研究に励め
取り敢えず、目的の聖域産の素材の場所は一応分かったし、それをばら撒いていたアホも捕捉されたから、私らの役割は終わりという事で絢小路君を連行する遠藤氏と田端氏と別れを告げて碧と私は家に帰って来た。
カザフスタンとやらにある昔の聖域に関してはどうしようもないが、どうせどこの国にも幾つかは聖域があるのだ。
どこぞの国や退魔師・魔術師の旧家が本気で聖域の素材を使って悪事を企もうと思い立ったら、昔の聖域を探さなくてもそれなりに現役な聖域と境界門の素材が入手出来てしまう。
排他的な一神教だったり、国が宗教を敵視する国だと強力な幻獣や霊を氏神さまとして祀って程よい距離感で付き合うのが難しいかもだけど、流石にゼロってことはないだろう。
多分。
絢小路君が偶然生み出した魔法陣にしたって、買ったのを分析すれば試行錯誤を必要とするだろうけどそのうち解析できる筈。
紋様を描こうとして失敗したら魔力を垂れ流す様になったって話だったら、ある意味ちゃんとした効果を求める魔法陣よりも作るハードルは低そうだし、そういうのを求めて研究したら比較的簡単に作れる可能性は高そうだ。

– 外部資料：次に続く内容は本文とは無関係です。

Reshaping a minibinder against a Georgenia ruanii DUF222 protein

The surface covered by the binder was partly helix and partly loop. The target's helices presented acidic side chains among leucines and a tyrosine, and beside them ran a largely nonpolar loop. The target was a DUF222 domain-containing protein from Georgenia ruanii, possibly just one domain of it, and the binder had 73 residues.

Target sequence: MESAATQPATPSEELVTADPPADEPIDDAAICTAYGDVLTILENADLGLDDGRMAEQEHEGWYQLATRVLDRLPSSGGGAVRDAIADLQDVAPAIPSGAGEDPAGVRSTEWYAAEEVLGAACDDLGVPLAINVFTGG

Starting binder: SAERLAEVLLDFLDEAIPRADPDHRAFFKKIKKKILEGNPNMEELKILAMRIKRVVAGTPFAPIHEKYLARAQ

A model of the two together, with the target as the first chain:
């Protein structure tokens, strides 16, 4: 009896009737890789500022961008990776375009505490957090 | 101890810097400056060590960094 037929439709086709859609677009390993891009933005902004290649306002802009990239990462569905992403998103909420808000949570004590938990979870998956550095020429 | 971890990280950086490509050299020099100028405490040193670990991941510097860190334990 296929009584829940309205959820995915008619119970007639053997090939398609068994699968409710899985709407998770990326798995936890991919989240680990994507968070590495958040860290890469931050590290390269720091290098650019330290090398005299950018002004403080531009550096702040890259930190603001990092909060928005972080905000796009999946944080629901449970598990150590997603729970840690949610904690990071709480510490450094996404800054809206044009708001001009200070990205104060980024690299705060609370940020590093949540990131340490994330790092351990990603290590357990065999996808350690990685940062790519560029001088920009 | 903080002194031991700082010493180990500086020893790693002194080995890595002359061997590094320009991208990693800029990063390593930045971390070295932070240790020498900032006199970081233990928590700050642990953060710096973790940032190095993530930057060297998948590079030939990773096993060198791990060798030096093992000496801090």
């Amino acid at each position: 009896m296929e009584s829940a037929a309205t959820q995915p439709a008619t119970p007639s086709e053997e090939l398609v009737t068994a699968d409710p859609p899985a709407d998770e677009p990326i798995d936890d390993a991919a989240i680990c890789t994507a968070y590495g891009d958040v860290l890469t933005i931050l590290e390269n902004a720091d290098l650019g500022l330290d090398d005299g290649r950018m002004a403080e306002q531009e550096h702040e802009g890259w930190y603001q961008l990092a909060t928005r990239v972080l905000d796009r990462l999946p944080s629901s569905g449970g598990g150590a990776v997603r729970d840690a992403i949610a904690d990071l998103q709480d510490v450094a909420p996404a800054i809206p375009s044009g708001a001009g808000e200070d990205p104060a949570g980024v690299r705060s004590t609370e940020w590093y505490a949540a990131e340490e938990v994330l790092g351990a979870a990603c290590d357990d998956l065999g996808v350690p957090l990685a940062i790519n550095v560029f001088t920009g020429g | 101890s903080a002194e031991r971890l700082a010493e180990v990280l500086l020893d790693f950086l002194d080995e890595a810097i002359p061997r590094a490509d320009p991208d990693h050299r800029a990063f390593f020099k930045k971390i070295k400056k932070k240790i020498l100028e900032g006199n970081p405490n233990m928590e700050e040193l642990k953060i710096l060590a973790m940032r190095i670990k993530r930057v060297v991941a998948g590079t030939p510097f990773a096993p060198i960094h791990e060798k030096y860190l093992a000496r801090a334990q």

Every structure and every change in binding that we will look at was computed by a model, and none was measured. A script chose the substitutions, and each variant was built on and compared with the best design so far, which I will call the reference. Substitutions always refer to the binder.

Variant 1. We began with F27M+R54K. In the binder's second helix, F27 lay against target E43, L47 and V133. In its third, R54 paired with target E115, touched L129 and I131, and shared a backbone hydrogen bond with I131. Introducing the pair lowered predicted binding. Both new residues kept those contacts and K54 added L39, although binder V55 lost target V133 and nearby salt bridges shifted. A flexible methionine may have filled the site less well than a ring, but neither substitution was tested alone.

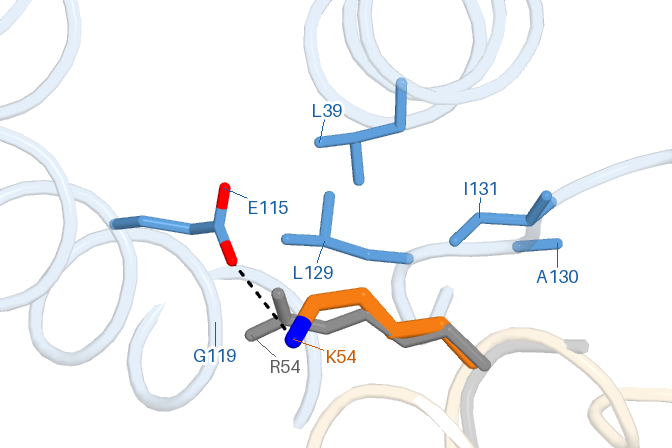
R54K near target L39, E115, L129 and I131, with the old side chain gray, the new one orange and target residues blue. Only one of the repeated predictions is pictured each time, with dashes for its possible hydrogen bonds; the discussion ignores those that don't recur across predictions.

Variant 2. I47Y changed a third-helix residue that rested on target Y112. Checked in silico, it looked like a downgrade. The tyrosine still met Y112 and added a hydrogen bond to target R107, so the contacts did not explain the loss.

「これからは符を使ったテロ攻撃みたいなのにも気をつけなきゃいけないのかなぁ」
家に辿り着き、冷蔵庫を開けて麦茶を取り出しながら溜め息を溢した碧が呟いた。
「別に符を使わなくたって、火のついたタバコとマッチブックがあれば時限式放火装置になるらしいんだから、少なくとも符での放火に関しては神経質になってもしょうがないんじゃない?」
最近は禁煙規制が多くなって来たことで紙のマッチブックを配る喫茶店とかレストランは見なくなった気はするが、適当に紙に包んだマッチ数本と火のついたタバコがあれば同じ様に放火は出来るだろう。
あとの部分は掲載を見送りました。